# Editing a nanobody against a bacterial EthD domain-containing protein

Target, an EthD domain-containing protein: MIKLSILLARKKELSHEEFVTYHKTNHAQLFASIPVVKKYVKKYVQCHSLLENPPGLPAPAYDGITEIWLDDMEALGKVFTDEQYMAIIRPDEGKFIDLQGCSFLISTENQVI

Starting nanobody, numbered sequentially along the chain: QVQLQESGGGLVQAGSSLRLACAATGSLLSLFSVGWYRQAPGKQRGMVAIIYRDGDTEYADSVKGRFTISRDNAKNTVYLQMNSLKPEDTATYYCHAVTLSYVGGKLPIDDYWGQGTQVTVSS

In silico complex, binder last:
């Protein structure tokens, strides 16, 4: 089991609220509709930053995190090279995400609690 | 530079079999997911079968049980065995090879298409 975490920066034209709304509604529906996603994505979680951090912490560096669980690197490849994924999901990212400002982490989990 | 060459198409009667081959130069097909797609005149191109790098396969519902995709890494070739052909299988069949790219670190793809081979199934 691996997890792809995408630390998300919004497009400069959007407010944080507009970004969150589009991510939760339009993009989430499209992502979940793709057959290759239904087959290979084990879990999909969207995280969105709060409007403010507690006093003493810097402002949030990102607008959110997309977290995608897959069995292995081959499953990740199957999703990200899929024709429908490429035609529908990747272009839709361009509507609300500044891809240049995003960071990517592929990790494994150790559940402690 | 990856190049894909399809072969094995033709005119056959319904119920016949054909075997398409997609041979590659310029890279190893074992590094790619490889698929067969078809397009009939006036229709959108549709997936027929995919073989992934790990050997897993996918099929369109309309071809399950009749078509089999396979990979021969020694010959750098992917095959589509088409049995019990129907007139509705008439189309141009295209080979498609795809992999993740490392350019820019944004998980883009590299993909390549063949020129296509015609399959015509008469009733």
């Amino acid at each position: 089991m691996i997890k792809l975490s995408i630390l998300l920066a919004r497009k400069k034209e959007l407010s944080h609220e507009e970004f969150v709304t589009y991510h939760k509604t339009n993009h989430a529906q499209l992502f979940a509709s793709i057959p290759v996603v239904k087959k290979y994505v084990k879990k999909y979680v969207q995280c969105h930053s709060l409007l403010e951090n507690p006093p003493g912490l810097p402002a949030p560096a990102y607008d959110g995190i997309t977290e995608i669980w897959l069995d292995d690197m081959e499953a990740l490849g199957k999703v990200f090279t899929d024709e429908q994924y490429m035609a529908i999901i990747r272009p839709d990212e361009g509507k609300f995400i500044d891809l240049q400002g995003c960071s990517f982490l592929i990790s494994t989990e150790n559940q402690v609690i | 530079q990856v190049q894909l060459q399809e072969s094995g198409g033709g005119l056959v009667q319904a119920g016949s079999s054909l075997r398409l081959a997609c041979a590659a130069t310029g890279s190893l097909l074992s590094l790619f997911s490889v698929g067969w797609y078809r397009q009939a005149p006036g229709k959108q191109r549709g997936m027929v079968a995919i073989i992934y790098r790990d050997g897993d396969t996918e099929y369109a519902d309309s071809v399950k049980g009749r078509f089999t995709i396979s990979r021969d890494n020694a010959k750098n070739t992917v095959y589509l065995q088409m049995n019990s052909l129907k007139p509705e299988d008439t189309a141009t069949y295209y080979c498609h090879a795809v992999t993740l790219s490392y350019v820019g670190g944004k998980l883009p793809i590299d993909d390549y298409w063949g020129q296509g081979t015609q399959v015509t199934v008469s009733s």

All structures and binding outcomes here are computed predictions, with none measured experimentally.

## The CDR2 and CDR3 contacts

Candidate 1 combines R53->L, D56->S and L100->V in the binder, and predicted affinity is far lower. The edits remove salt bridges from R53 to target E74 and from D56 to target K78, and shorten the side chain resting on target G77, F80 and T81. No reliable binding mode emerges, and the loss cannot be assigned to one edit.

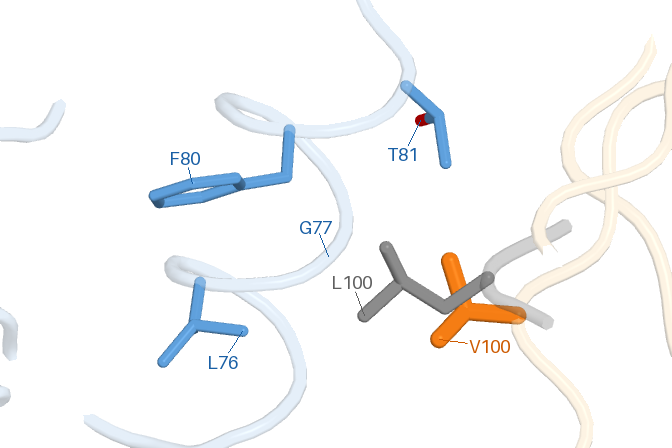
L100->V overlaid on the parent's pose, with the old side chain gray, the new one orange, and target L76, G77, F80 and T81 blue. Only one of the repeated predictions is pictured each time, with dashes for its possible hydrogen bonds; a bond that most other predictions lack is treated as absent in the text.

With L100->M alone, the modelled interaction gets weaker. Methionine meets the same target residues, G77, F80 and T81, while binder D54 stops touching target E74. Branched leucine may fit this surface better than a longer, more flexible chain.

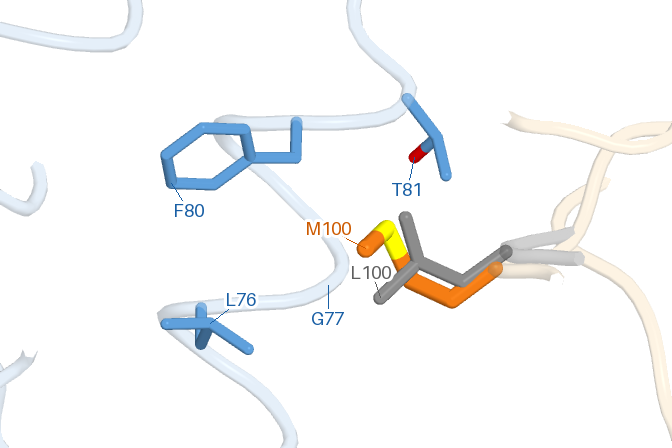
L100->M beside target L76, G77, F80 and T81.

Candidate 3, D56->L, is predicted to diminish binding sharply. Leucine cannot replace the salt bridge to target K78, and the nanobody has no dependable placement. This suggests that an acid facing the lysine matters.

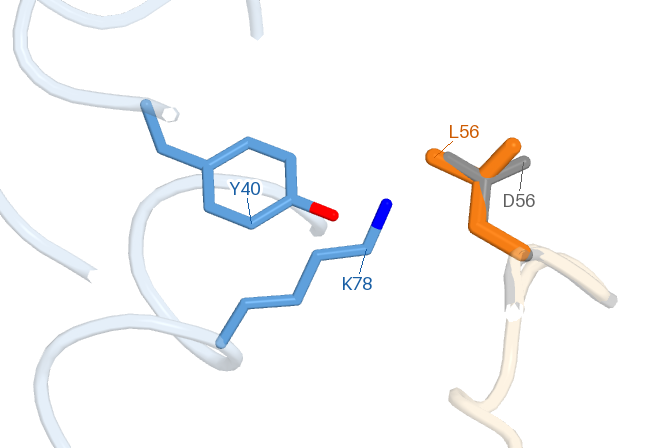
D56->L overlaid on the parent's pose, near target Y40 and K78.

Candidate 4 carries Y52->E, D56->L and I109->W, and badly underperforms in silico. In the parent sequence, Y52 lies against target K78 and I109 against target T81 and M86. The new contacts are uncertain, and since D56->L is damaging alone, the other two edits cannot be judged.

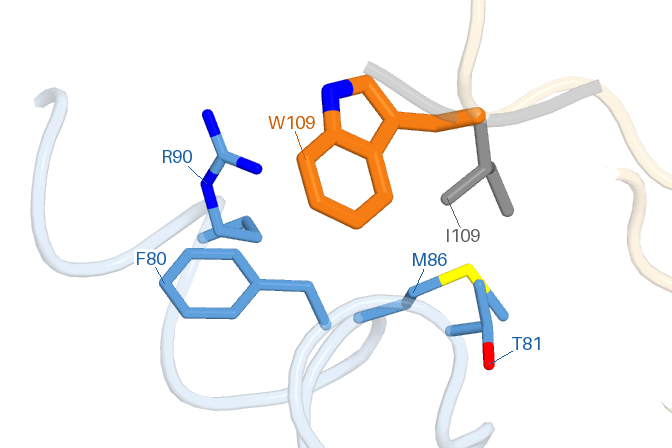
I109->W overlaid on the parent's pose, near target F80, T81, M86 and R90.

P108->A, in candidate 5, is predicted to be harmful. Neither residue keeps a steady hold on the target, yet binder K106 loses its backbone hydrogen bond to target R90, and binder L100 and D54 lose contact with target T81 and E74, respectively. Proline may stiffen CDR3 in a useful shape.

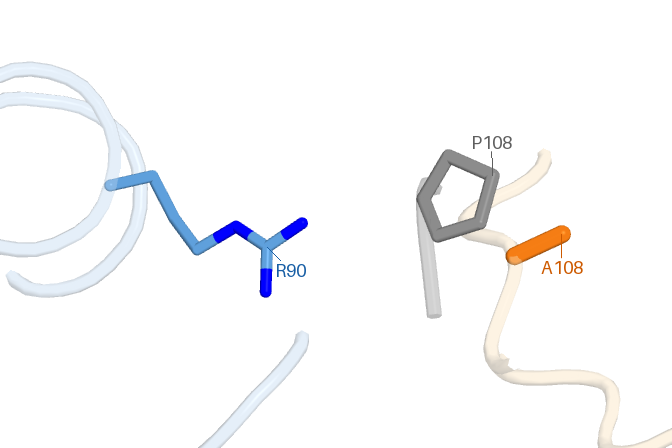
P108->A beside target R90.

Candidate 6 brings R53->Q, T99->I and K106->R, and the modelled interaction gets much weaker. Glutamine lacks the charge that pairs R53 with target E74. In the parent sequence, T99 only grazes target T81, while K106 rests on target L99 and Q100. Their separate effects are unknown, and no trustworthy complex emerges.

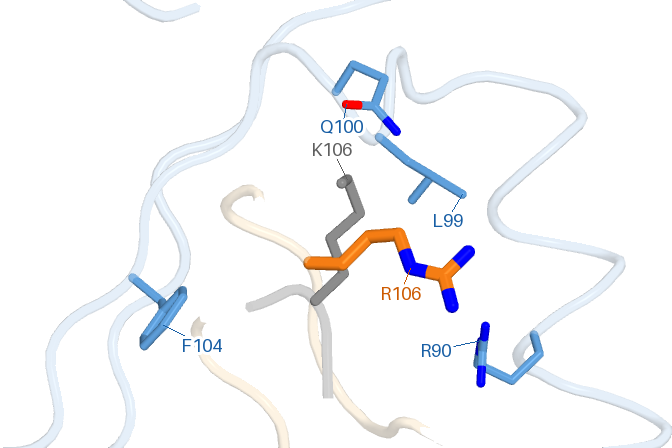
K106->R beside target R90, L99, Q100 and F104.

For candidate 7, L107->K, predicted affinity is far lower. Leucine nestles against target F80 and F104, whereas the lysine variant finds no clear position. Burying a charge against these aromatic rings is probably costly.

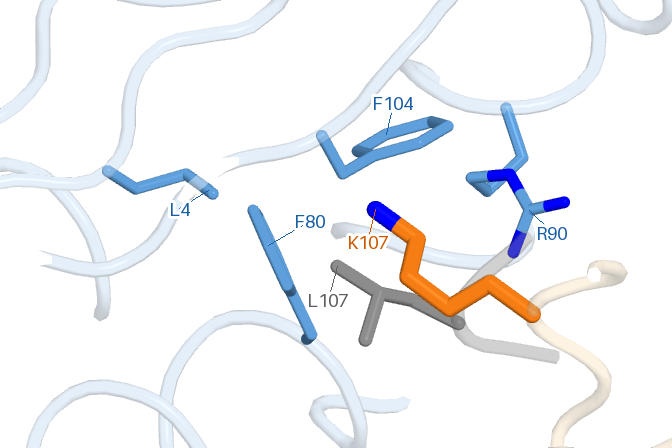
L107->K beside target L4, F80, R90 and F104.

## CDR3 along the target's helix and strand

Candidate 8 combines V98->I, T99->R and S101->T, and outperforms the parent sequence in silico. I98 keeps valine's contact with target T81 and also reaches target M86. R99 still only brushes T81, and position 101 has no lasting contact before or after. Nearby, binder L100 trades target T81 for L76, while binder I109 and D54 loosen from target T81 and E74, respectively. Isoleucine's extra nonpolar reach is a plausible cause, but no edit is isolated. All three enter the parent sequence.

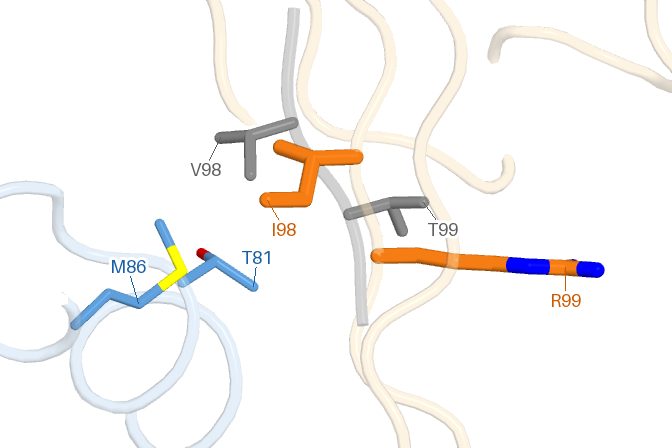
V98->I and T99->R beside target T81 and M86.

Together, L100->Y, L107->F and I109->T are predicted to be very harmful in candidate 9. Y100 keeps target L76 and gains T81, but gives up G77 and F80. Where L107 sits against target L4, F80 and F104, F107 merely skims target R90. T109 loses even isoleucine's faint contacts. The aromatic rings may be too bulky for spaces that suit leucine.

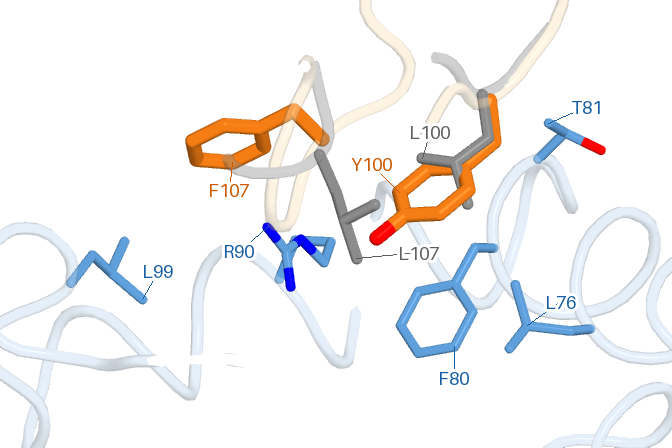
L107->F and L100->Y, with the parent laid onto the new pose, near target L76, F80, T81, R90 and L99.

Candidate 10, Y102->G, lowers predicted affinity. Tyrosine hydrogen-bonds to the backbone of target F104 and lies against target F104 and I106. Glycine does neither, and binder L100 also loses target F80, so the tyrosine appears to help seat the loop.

──────────

__What the task asks__.
What is needed is every record above, returned exactly, with the pictures omitted.

__Solution below__.
# Editing a nanobody against a bacterial EthD domain-containing protein

Target, an EthD domain-containing protein: MIKLSILLARKKELSHEEFVTYHKTNHAQLFASIPVVKKYVKKYVQCHSLLENPPGLPAPAYDGITEIWLDDMEALGKVFTDEQYMAIIRPDEGKFIDLQGCSFLISTENQVI

Starting nanobody, numbered sequentially along the chain: QVQLQESGGGLVQAGSSLRLACAATGSLLSLFSVGWYRQAPGKQRGMVAIIYRDGDTEYADSVKGRFTISRDNAKNTVYLQMNSLKPEDTATYYCHAVTLSYVGGKLPIDDYWGQGTQVTVSS

In silico complex, binder last:
């Protein structure tokens, strides 16, 4: 089991609220509709930053995190090279995400609690 | 530079079999997911079968049980065995090879298409 975490920066034209709304509604529906996603994505979680951090912490560096669980690197490849994924999901990212400002982490989990 | 060459198409009667081959130069097909797609005149191109790098396969519902995709890494070739052909299988069949790219670190793809081979199934 691996997890792809995408630390998300919004497009400069959007407010944080507009970004969150589009991510939760339009993009989430499209992502979940793709057959290759239904087959290979084990879990999909969207995280969105709060409007403010507690006093003493810097402002949030990102607008959110997309977290995608897959069995292995081959499953990740199957999703990200899929024709429908490429035609529908990747272009839709361009509507609300500044891809240049995003960071990517592929990790494994150790559940402690 | 990856190049894909399809072969094995033709005119056959319904119920016949054909075997398409997609041979590659310029890279190893074992590094790619490889698929067969078809397009009939006036229709959108549709997936027929995919073989992934790990050997897993996918099929369109309309071809399950009749078509089999396979990979021969020694010959750098992917095959589509088409049995019990129907007139509705008439189309141009295209080979498609795809992999993740490392350019820019944004998980883009590299993909390549063949020129296509015609399959015509008469009733």
């Amino acid at each position: 089991m691996i997890k792809l975490s995408i630390l998300l920066a919004r497009k400069k034209e959007l407010s944080h609220e507009e970004f969150v709304t589009y991510h939760k509604t339009n993009h989430a529906q499209l992502f979940a509709s793709i057959p290759v996603v239904k087959k290979y994505v084990k879990k999909y979680v969207q995280c969105h930053s709060l409007l403010e951090n507690p006093p003493g912490l810097p402002a949030p560096a990102y607008d959110g995190i997309t977290e995608i669980w897959l069995d292995d690197m081959e499953a990740l490849g199957k999703v990200f090279t899929d024709e429908q994924y490429m035609a529908i999901i990747r272009p839709d990212e361009g509507k609300f995400i500044d891809l240049q400002g995003c960071s990517f982490l592929i990790s494994t989990e150790n559940q402690v609690i | 530079q990856v190049q894909l060459q399809e072969s094995g198409g033709g005119l056959v009667q319904a119920g016949s079999s054909l075997r398409l081959a997609c041979a590659a130069t310029g890279s190893l097909l074992s590094l790619f997911s490889v698929g067969w797609y078809r397009q009939a005149p006036g229709k959108q191109r549709g997936m027929v079968a995919i073989i992934y790098r790990d050997g897993d396969t996918e099929y369109a519902d309309s071809v399950k049980g009749r078509f089999t995709i396979s990979r021969d890494n020694a010959k750098n070739t992917v095959y589509l065995q088409m049995n019990s052909l129907k007139p509705e299988d008439t189309a141009t069949y295209y080979c498609h090879a795809v992999t993740l790219s490392y350019v820019g670190g944004k998980l883009p793809i590299d993909d390549y298409w063949g020129q296509g081979t015609q399959v015509t199934v008469s009733s």

All structures and binding outcomes here are computed predictions, with none measured experimentally.

## The CDR2 and CDR3 contacts

Candidate 1 combines R53->L, D56->S and L100->V in the binder, and predicted affinity is far lower. The edits remove salt bridges from R53 to target E74 and from D56 to target K78, and shorten the side chain resting on target G77, F80 and T81. No reliable binding mode emerges, and the loss cannot be assigned to one edit.

L100->V overlaid on the parent's pose, with the old side chain gray, the new one orange, and target L76, G77, F80 and T81 blue. Only one of the repeated predictions is pictured each time, with dashes for its possible hydrogen bonds; a bond that most other predictions lack is treated as absent in the text.

With L100->M alone, the modelled interaction gets weaker. Methionine meets the same target residues, G77, F80 and T81, while binder D54 stops touching target E74. Branched leucine may fit this surface better than a longer, more flexible chain.

L100->M beside target L76, G77, F80 and T81.

Candidate 3, D56->L, is predicted to diminish binding sharply. Leucine cannot replace the salt bridge to target K78, and the nanobody has no dependable placement. This suggests that an acid facing the lysine matters.

D56->L overlaid on the parent's pose, near target Y40 and K78.

Candidate 4 carries Y52->E, D56->L and I109->W, and badly underperforms in silico. In the parent sequence, Y52 lies against target K78 and I109 against target T81 and M86. The new contacts are uncertain, and since D56->L is damaging alone, the other two edits cannot be judged.

I109->W overlaid on the parent's pose, near target F80, T81, M86 and R90.

P108->A, in candidate 5, is predicted to be harmful. Neither residue keeps a steady hold on the target, yet binder K106 loses its backbone hydrogen bond to target R90, and binder L100 and D54 lose contact with target T81 and E74, respectively. Proline may stiffen CDR3 in a useful shape.

P108->A beside target R90.

Candidate 6 brings R53->Q, T99->I and K106->R, and the modelled interaction gets much weaker. Glutamine lacks the charge that pairs R53 with target E74. In the parent sequence, T99 only grazes target T81, while K106 rests on target L99 and Q100. Their separate effects are unknown, and no trustworthy complex emerges.

K106->R beside target R90, L99, Q100 and F104.

For candidate 7, L107->K, predicted affinity is far lower. Leucine nestles against target F80 and F104, whereas the lysine variant finds no clear position. Burying a charge against these aromatic rings is probably costly.

L107->K beside target L4, F80, R90 and F104.

## CDR3 along the target's helix and strand

Candidate 8 combines V98->I, T99->R and S101->T, and outperforms the parent sequence in silico. I98 keeps valine's contact with target T81 and also reaches target M86. R99 still only brushes T81, and position 101 has no lasting contact before or after. Nearby, binder L100 trades target T81 for L76, while binder I109 and D54 loosen from target T81 and E74, respectively. Isoleucine's extra nonpolar reach is a plausible cause, but no edit is isolated. All three enter the parent sequence.

V98->I and T99->R beside target T81 and M86.

Together, L100->Y, L107->F and I109->T are predicted to be very harmful in candidate 9. Y100 keeps target L76 and gains T81, but gives up G77 and F80. Where L107 sits against target L4, F80 and F104, F107 merely skims target R90. T109 loses even isoleucine's faint contacts. The aromatic rings may be too bulky for spaces that suit leucine.

L107->F and L100->Y, with the parent laid onto the new pose, near target L76, F80, T81, R90 and L99.

Candidate 10, Y102->G, lowers predicted affinity. Tyrosine hydrogen-bonds to the backbone of target F104 and lies against target F104 and I106. Glycine does neither, and binder L100 also loses target F80, so the tyrosine appears to help seat the loop.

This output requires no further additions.